А телефонный номер у нас, дорогие вы мои, был Г9-13-34. Однажды вечером, когда родители ушли в кино, соседская гулянка перехлестнула на наши жилые метры, и Владимир Гаврилыч, в синей майке, черных шароварах и шлепанцах на босу ногу, исполнил на материнском Mulbach’ е с канделябрами фронтовую песню “Катюша”. Повоевать соседу не довелось, потому что Владимир Гаврилыч заблаговременно оттяпал себе указательные пальцы обеих рук, что не помешало ему, бедово взвизгивая, бить по клавишам 9 мая 1958 года. Было страшновато. “Запомни, Сергей, этот день на всю жизнь”, – заклинал он меня, обдавая при насильственном объятье водкой, луком и подмышками. Я и запомнил. Однажды начинающий урка Шурик Баташов зазвал нас, дворовых малолеток, к себе и в назидание “изливал семя” в кастрюлю, как сказано в Писании. Было поучительно. Однажды отец, разгоряченный оттепельным застольем и забыв о коммунальной слышимости, восклицал за полночь, что Сталин – исчадие Ленина. Аж дух захватывало. А ко всему прочему – музыкальная школа, доминантсептаккорд, не к ночи будь помянут, плюс донкихотство внеклассного чтения – Изабелла, как ее, де Круа. Смесь интеллигентского воспитания со штудиями подворотни настраивала будущность лирического героя на двусмысленный лад.

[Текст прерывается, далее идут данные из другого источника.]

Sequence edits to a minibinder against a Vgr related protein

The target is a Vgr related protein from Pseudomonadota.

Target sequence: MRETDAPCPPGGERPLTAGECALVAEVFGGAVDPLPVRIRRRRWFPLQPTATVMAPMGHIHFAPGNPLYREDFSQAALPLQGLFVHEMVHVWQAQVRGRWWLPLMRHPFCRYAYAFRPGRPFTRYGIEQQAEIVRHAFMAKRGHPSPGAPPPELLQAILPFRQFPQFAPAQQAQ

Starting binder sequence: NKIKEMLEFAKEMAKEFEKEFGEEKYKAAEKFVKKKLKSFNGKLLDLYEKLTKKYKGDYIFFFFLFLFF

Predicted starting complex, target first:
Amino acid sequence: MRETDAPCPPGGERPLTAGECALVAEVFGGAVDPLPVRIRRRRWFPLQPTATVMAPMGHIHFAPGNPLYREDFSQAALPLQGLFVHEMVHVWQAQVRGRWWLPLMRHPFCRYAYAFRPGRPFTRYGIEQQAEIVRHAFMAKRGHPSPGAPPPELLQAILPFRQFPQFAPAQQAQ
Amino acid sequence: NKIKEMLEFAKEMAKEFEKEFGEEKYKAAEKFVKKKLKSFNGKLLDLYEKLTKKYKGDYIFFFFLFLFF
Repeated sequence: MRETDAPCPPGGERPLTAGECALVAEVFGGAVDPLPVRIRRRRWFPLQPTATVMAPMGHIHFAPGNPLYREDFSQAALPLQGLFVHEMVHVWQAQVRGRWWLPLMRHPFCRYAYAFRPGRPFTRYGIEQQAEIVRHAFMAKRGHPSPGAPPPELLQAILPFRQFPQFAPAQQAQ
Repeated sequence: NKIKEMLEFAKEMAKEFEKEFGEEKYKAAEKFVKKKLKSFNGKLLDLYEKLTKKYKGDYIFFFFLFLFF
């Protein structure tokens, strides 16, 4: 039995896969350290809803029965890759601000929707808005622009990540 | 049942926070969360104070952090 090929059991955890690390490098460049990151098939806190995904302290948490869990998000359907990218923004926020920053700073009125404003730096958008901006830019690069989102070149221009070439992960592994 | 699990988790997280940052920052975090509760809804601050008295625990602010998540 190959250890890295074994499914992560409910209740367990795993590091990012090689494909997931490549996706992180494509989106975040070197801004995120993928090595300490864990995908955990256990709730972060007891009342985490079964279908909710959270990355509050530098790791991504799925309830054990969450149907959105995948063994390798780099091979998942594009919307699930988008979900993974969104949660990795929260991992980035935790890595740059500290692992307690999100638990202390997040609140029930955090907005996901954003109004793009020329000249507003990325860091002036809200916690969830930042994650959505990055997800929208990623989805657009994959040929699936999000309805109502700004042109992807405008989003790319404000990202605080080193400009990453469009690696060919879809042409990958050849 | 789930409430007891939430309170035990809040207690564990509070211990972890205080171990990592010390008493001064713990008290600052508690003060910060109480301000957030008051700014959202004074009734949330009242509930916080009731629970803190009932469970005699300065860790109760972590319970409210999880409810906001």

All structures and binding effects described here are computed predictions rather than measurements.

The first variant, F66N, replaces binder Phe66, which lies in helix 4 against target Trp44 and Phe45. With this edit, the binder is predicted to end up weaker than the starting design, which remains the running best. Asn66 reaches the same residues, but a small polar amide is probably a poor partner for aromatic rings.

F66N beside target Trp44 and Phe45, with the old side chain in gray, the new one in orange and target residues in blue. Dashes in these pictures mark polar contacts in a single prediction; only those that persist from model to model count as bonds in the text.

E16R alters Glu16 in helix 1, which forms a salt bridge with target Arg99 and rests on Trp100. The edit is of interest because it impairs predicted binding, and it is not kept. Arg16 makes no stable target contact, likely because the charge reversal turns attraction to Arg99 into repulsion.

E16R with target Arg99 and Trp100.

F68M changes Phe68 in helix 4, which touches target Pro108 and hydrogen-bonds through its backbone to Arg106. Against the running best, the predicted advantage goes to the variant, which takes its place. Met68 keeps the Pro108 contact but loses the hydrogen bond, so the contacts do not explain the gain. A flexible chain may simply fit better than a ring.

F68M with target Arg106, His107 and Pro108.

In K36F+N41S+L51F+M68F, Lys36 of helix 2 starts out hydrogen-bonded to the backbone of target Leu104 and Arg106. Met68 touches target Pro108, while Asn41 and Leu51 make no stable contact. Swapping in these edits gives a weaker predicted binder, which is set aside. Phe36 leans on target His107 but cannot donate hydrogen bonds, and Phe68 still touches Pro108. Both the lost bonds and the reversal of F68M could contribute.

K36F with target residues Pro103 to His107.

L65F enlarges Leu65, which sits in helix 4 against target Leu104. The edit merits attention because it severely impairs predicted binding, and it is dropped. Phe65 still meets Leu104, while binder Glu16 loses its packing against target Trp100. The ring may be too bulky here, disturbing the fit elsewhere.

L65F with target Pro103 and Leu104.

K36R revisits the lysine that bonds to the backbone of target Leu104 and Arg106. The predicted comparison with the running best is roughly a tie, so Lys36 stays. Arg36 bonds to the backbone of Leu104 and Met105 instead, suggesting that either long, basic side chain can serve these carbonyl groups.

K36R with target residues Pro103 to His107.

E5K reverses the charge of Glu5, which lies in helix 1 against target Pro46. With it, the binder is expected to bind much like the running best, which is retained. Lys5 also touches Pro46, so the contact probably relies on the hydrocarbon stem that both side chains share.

В выходные, весной или теплой осенью, родители складывали в сумку на лямке бутерброды, термос с чаем и бадминтонные ракетки и мы ехали до тогдашней конечной станции Филевской линии метро, а после на автобусе по Рублевскому шоссе. Находили поляну, играли в бадминтон до пятнадцати очков на выбывание. Было отлично. Постанывали под ударами ракетки, жужжал воланчик, отец, широко открыв рот от веселого ожесточения, гасил или брал низкие материнские подачи, а мать передвигалась с обворожительной грацией крупной неспортивной женщины, еще полной жизни. Мы с братом, делая друг другу мелкие пакости, ждали своей очереди.